What the private pension players would like are more tax breaks. "The financial sector in this country opened up much later than in other countries and now it isn't fashionable to give tax breaks. In this initial period, the government should be encouraging people to look at pensions as investment and needs to give them more tax breaks," says Deepak Satwalekar, the managing director and chief executive of HDFC Standard Life Insurance. For now, there is only a 10,000-rupee tax-deduction limit and insurance players want that raised to 30,000 rupees.
The average premium size of a pension policy for private players is a mere 13,000 rupees. "The reason for that is most people have still to learn that pension plans are not just tax-benefit vehicles, they are investment vehicles," says Mehta. HDFC's Satwalekar also believes the 12% mandatory investment in the state-run EPF is hampering people from putting aside more money in voluntary private pension funds.
Nevertheless, with only 11% of the market covered, private pension players are looking forward to raking it in. Life expectancy in India has risen. A person who is 40 years old today is likely to live to the age of 80, according to ICICI Prudential. The number of people above 60 in 2001 is estimated at 71 million, or about 7% of the total population. By 2016, this number is expected to rise to 113 million, or nearly 9% of the population. To pension salesmen, that's good news.

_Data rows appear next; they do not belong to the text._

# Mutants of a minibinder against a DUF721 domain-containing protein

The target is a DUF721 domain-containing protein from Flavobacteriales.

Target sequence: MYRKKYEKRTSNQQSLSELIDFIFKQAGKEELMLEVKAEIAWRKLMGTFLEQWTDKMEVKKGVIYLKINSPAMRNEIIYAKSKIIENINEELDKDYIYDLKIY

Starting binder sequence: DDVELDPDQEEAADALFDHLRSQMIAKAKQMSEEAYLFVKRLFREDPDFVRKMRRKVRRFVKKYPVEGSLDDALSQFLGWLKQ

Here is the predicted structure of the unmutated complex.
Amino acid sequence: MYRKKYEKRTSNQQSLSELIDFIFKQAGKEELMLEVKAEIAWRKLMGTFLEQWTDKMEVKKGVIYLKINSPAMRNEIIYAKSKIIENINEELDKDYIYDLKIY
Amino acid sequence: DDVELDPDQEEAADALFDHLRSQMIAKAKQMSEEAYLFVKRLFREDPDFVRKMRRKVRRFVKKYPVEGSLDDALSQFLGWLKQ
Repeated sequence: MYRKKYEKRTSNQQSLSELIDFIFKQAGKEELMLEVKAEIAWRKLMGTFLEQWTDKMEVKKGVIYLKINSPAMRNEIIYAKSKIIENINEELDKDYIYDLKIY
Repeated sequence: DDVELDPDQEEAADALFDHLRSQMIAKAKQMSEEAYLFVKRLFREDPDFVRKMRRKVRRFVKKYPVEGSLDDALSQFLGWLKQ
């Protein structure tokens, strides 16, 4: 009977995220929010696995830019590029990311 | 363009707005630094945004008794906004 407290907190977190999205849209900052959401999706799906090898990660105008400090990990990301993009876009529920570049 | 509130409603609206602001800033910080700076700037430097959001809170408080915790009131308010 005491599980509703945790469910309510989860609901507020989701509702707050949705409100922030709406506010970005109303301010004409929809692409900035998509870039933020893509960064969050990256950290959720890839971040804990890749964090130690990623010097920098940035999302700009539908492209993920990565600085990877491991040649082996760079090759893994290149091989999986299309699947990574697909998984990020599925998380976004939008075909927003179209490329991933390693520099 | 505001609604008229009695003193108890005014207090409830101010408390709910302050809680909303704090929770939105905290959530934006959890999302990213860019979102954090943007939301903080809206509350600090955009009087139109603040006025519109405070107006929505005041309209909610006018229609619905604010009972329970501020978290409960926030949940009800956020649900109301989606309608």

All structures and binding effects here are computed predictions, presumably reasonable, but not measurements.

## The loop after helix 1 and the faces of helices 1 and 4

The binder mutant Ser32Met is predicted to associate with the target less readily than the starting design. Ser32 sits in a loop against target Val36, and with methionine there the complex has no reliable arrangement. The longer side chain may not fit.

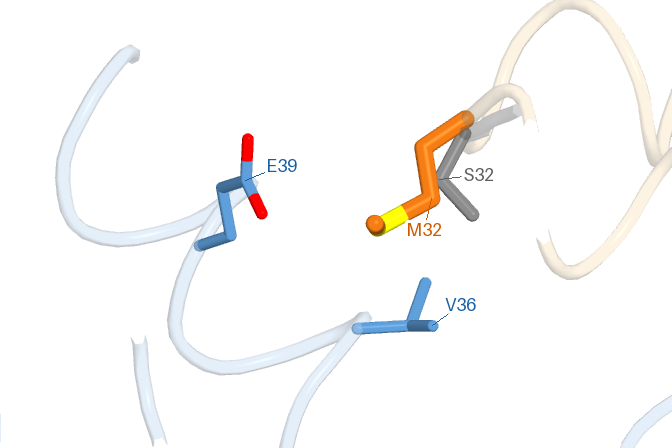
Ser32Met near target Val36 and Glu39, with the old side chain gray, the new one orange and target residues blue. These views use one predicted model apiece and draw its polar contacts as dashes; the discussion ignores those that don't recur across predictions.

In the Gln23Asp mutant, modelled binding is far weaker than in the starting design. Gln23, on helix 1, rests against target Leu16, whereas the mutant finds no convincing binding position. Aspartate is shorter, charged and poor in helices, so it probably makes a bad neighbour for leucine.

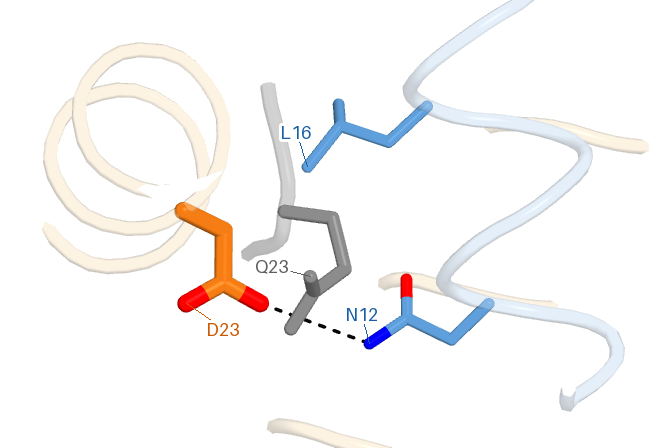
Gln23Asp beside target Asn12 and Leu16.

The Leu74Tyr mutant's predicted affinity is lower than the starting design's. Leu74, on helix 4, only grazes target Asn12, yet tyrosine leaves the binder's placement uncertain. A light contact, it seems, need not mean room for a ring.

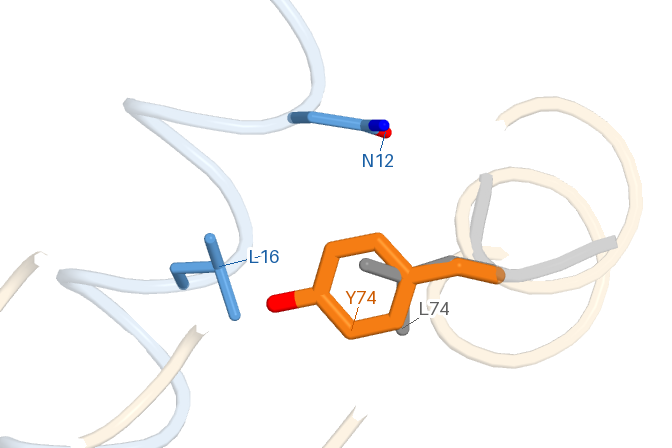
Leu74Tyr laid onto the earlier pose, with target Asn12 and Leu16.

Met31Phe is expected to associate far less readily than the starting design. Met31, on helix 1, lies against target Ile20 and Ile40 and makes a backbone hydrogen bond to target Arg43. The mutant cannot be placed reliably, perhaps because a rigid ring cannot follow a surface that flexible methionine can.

While the life insurance business deals with the fear of "dying too soon," the pensions business deals with the fear of "living too long." Living longer after retirement means that provisions have to be made for higher expenses for a longer time, including for health care. Moreover, "over the next 20 years, the overall cost of living is expected to [significantly] increase," says ICICI's Sharma.
Ordinary Indians, too, are becoming more aware of these issues. "This market is large enough for any number of players," says Satwalekar. "Pension plans account for 20% of our business already and we only see it growing," he says. Since its inception in February 2002 HDFC Standard has collected 410 million rupees as premiums on the Personal Pension Plan.
ICICI Prudential, India's largest private life insurer, has captured 73% of the private-sector pensions market and 24% of the overall pension market, as of January 2003. "There was some talk of restricting the number of private pension players, but that wouldn't be good for the market. We need more players to expand," says Mehta of Max New York Life.
The Indian government hasn't yet set up a separate pensions regulator and all the private plans now fall under the supervision of the Insurance Regulatory and Development Authority, or IRDA. India does plan to have a separate regulator, after which experts expect even more stand-alone private pension fund companies to set up shop. But the private insurance companies that offer pension plans will then have to deal with two regulators, the IRDA and the pensions regulator. "This will be a huge administrative burden and we are trying to convince the government to allow insurance companies that offer pension funds to continue to report to the IRDA," says Mehta.